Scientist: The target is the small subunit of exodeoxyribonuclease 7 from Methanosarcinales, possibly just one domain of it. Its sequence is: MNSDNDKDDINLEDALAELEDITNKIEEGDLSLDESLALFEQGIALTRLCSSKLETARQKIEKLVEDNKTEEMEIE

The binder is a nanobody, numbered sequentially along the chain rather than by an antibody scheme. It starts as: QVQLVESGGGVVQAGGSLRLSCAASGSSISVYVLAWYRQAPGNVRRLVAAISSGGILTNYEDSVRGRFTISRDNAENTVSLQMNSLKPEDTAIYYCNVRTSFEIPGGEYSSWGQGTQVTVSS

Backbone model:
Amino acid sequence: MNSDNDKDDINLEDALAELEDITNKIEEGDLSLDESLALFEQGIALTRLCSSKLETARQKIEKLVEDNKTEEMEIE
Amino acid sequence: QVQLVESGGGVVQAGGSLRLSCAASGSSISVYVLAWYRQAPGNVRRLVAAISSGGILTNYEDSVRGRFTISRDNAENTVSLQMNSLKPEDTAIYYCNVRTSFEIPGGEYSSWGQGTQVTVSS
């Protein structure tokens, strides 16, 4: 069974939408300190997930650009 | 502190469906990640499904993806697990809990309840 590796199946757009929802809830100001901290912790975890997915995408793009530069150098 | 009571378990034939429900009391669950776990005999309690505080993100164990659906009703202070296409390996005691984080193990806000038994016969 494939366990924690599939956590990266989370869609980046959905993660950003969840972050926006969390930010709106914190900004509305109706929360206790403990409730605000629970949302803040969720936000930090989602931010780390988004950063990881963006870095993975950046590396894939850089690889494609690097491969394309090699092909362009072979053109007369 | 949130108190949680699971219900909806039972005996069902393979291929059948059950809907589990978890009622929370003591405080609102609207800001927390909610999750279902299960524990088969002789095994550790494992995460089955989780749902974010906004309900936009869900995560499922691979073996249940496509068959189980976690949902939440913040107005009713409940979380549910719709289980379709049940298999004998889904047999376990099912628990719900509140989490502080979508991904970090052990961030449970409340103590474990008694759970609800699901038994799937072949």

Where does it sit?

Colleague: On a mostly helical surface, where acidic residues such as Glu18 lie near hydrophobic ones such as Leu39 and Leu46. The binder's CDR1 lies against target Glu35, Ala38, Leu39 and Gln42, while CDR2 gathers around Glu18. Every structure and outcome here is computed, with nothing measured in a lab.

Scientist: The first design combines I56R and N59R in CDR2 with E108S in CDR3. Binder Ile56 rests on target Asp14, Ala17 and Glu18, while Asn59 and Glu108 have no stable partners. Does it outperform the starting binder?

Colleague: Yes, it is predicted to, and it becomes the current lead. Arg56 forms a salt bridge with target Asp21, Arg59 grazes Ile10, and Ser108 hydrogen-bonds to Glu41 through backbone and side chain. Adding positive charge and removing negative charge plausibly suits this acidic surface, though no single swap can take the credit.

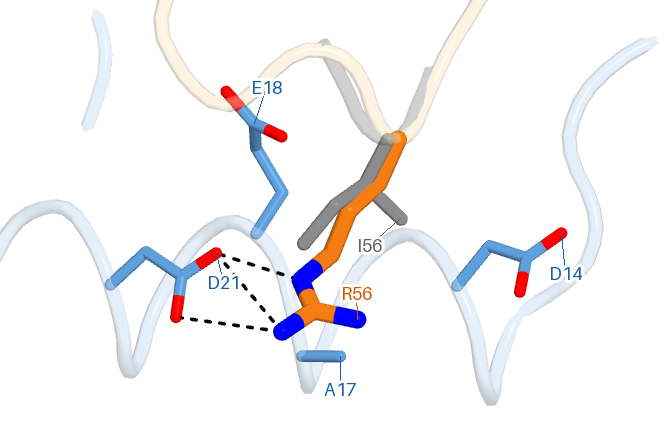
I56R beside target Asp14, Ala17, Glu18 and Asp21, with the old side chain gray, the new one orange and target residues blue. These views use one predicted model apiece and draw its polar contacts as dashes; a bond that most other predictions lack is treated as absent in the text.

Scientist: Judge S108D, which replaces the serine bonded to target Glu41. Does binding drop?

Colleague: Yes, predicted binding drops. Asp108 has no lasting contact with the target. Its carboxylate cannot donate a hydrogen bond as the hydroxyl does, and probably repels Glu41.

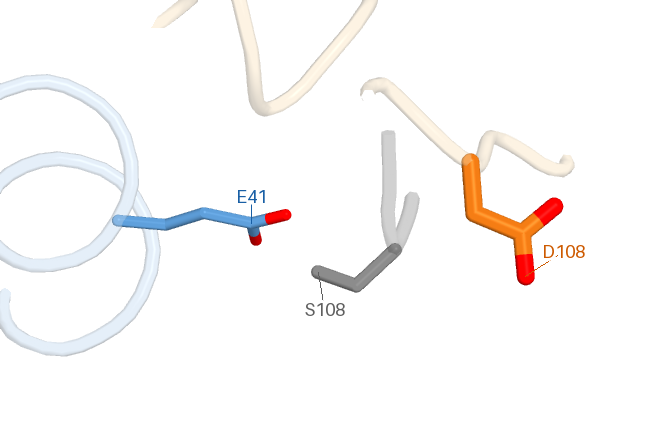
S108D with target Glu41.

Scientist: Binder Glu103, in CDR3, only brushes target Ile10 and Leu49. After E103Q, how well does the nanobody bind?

---

### [Instructions for the task]
Leave out the pictures and reproduce the rest of the listing exactly.

### [Output of the exercise]
Scientist: The target is the small subunit of exodeoxyribonuclease 7 from Methanosarcinales, possibly just one domain of it. Its sequence is: MNSDNDKDDINLEDALAELEDITNKIEEGDLSLDESLALFEQGIALTRLCSSKLETARQKIEKLVEDNKTEEMEIE

The binder is a nanobody, numbered sequentially along the chain rather than by an antibody scheme. It starts as: QVQLVESGGGVVQAGGSLRLSCAASGSSISVYVLAWYRQAPGNVRRLVAAISSGGILTNYEDSVRGRFTISRDNAENTVSLQMNSLKPEDTAIYYCNVRTSFEIPGGEYSSWGQGTQVTVSS

Backbone model:
Amino acid sequence: MNSDNDKDDINLEDALAELEDITNKIEEGDLSLDESLALFEQGIALTRLCSSKLETARQKIEKLVEDNKTEEMEIE
Amino acid sequence: QVQLVESGGGVVQAGGSLRLSCAASGSSISVYVLAWYRQAPGNVRRLVAAISSGGILTNYEDSVRGRFTISRDNAENTVSLQMNSLKPEDTAIYYCNVRTSFEIPGGEYSSWGQGTQVTVSS
């Protein structure tokens, strides 16, 4: 069974939408300190997930650009 | 502190469906990640499904993806697990809990309840 590796199946757009929802809830100001901290912790975890997915995408793009530069150098 | 009571378990034939429900009391669950776990005999309690505080993100164990659906009703202070296409390996005691984080193990806000038994016969 494939366990924690599939956590990266989370869609980046959905993660950003969840972050926006969390930010709106914190900004509305109706929360206790403990409730605000629970949302803040969720936000930090989602931010780390988004950063990881963006870095993975950046590396894939850089690889494609690097491969394309090699092909362009072979053109007369 | 949130108190949680699971219900909806039972005996069902393979291929059948059950809907589990978890009622929370003591405080609102609207800001927390909610999750279902299960524990088969002789095994550790494992995460089955989780749902974010906004309900936009869900995560499922691979073996249940496509068959189980976690949902939440913040107005009713409940979380549910719709289980379709049940298999004998889904047999376990099912628990719900509140989490502080979508991904970090052990961030449970409340103590474990008694759970609800699901038994799937072949």

Where does it sit?

Colleague: On a mostly helical surface, where acidic residues such as Glu18 lie near hydrophobic ones such as Leu39 and Leu46. The binder's CDR1 lies against target Glu35, Ala38, Leu39 and Gln42, while CDR2 gathers around Glu18. Every structure and outcome here is computed, with nothing measured in a lab.

Scientist: The first design combines I56R and N59R in CDR2 with E108S in CDR3. Binder Ile56 rests on target Asp14, Ala17 and Glu18, while Asn59 and Glu108 have no stable partners. Does it outperform the starting binder?

Colleague: Yes, it is predicted to, and it becomes the current lead. Arg56 forms a salt bridge with target Asp21, Arg59 grazes Ile10, and Ser108 hydrogen-bonds to Glu41 through backbone and side chain. Adding positive charge and removing negative charge plausibly suits this acidic surface, though no single swap can take the credit.

I56R beside target Asp14, Ala17, Glu18 and Asp21, with the old side chain gray, the new one orange and target residues blue. These views use one predicted model apiece and draw its polar contacts as dashes; a bond that most other predictions lack is treated as absent in the text.

Scientist: Judge S108D, which replaces the serine bonded to target Glu41. Does binding drop?

Colleague: Yes, predicted binding drops. Asp108 has no lasting contact with the target. Its carboxylate cannot donate a hydrogen bond as the hydroxyl does, and probably repels Glu41.

S108D with target Glu41.

Scientist: Binder Glu103, in CDR3, only brushes target Ile10 and Leu49. After E103Q, how well does the nanobody bind?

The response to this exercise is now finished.